Paul Haugan, CTO of Lynnwood, Wash., said his city has been looking at Amazon’s cloud offerings, but “the recent outage confirmed, for us, that cloud services are not yet ready for prime time.”

Haugan’s view, which stems not just from Amazon’s outage alone, is that “cloud services need some more maturing and a much more hardened infrastructure and security model prior to our adoption.”

How Voices.com avoided a cloud disaster

Ciccarelli of Voices.com remembers the 2008 power outage suffered by Amazon. “That lasted about 12 hours. We received numerous calls from customers seeking customer support.”

Voices.com clients were unable to access their audio files for the duration of the outage.

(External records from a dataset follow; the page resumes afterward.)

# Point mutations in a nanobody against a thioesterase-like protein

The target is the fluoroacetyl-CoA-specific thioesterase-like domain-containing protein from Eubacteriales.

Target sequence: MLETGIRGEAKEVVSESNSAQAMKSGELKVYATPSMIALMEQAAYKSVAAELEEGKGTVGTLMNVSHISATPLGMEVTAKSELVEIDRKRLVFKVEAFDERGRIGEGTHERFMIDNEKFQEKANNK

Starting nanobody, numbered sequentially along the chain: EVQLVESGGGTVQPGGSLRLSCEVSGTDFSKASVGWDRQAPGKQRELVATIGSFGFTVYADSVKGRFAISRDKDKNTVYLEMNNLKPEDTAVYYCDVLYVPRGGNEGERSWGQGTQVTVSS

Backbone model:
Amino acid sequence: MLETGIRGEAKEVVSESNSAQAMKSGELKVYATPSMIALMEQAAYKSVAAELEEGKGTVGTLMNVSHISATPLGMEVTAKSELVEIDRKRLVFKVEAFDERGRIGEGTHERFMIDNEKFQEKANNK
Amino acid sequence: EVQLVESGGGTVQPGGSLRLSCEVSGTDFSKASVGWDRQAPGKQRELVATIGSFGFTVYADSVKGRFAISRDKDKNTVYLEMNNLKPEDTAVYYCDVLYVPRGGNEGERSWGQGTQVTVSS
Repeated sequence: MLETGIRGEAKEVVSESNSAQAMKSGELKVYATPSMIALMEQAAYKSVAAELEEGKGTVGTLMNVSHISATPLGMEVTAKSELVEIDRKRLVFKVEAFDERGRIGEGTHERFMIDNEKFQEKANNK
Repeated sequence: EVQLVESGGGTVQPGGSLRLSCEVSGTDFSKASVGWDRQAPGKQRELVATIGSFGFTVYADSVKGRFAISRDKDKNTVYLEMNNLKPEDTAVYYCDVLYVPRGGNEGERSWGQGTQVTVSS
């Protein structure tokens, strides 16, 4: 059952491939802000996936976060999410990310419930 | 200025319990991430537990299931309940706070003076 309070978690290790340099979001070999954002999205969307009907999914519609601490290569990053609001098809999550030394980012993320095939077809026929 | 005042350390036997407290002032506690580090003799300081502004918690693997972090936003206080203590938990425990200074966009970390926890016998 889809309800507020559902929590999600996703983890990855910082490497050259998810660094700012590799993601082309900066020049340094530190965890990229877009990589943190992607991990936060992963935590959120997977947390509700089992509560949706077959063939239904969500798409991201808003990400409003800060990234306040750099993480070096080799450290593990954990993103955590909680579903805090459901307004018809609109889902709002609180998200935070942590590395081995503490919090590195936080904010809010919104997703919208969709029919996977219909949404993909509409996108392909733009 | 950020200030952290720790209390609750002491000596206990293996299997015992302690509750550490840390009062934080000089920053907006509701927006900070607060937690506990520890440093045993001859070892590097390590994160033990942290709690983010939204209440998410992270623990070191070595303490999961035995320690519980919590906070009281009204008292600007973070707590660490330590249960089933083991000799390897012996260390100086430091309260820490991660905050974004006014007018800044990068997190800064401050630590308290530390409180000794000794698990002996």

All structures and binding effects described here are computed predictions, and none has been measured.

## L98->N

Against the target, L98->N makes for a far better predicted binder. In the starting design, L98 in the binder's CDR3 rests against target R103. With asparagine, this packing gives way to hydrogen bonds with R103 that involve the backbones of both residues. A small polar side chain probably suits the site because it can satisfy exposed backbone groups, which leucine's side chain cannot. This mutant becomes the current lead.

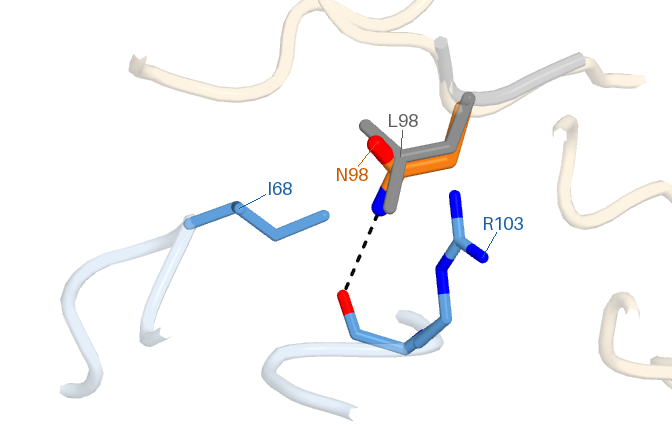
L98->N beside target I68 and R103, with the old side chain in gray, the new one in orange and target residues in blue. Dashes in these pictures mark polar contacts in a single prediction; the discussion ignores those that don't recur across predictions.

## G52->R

These were files the customers used to audition for assignments requiring voice actors.

Voices.com, said Ciccarelli suffered a hit to its reputation. “It wasn’t just that our IT department had to wade through a ton of calls,” he said. “Our reliability was put in question because our clients don’t really care that Amazon is providing us the cloud service, what they see is our company handling their audio files.”

Thankfully, despite the complaints, Voices.com did not lose any clients.

Today, Voices.com spreads the risk around.

RackSpace handles the voice talent firms’ critical online applications needed to run the Web site.

Voices.com also uses Google Docs, Google Apps and Gmail for its office and email apps and employs Salesforce.com for its Web-based customer relations and customer communication services.

When last week’s Amazon outage struck, the Voices.com Web site was still open to visitors and customers and clients were able to carry out most transactions because these services were powered by RackSpace’s servers. “This was our quasi-cloud services because the site apps are actually run through RackSpace servers in Texas,” said Ciccarelli.

Voices.com was still able to communicate with its customers through Salesforce.com.

The only hitch was that for 90 minutes, users could not access their audio files stored on Amazon servers.

Ciccarelli said they decided to keep the audio files with Amazon because that 20 TB of voice files was just to “unfeasible and too expensive to house in RackSpace’s servers.”

Office operations at Voices.com went on because office applications were being run through Google Docs and Google Apps while company email was handled by Gmail.

“Not having all our eggs is one basket adds extra layers of redundancy in case disaster strikes,” said Ciccarelli.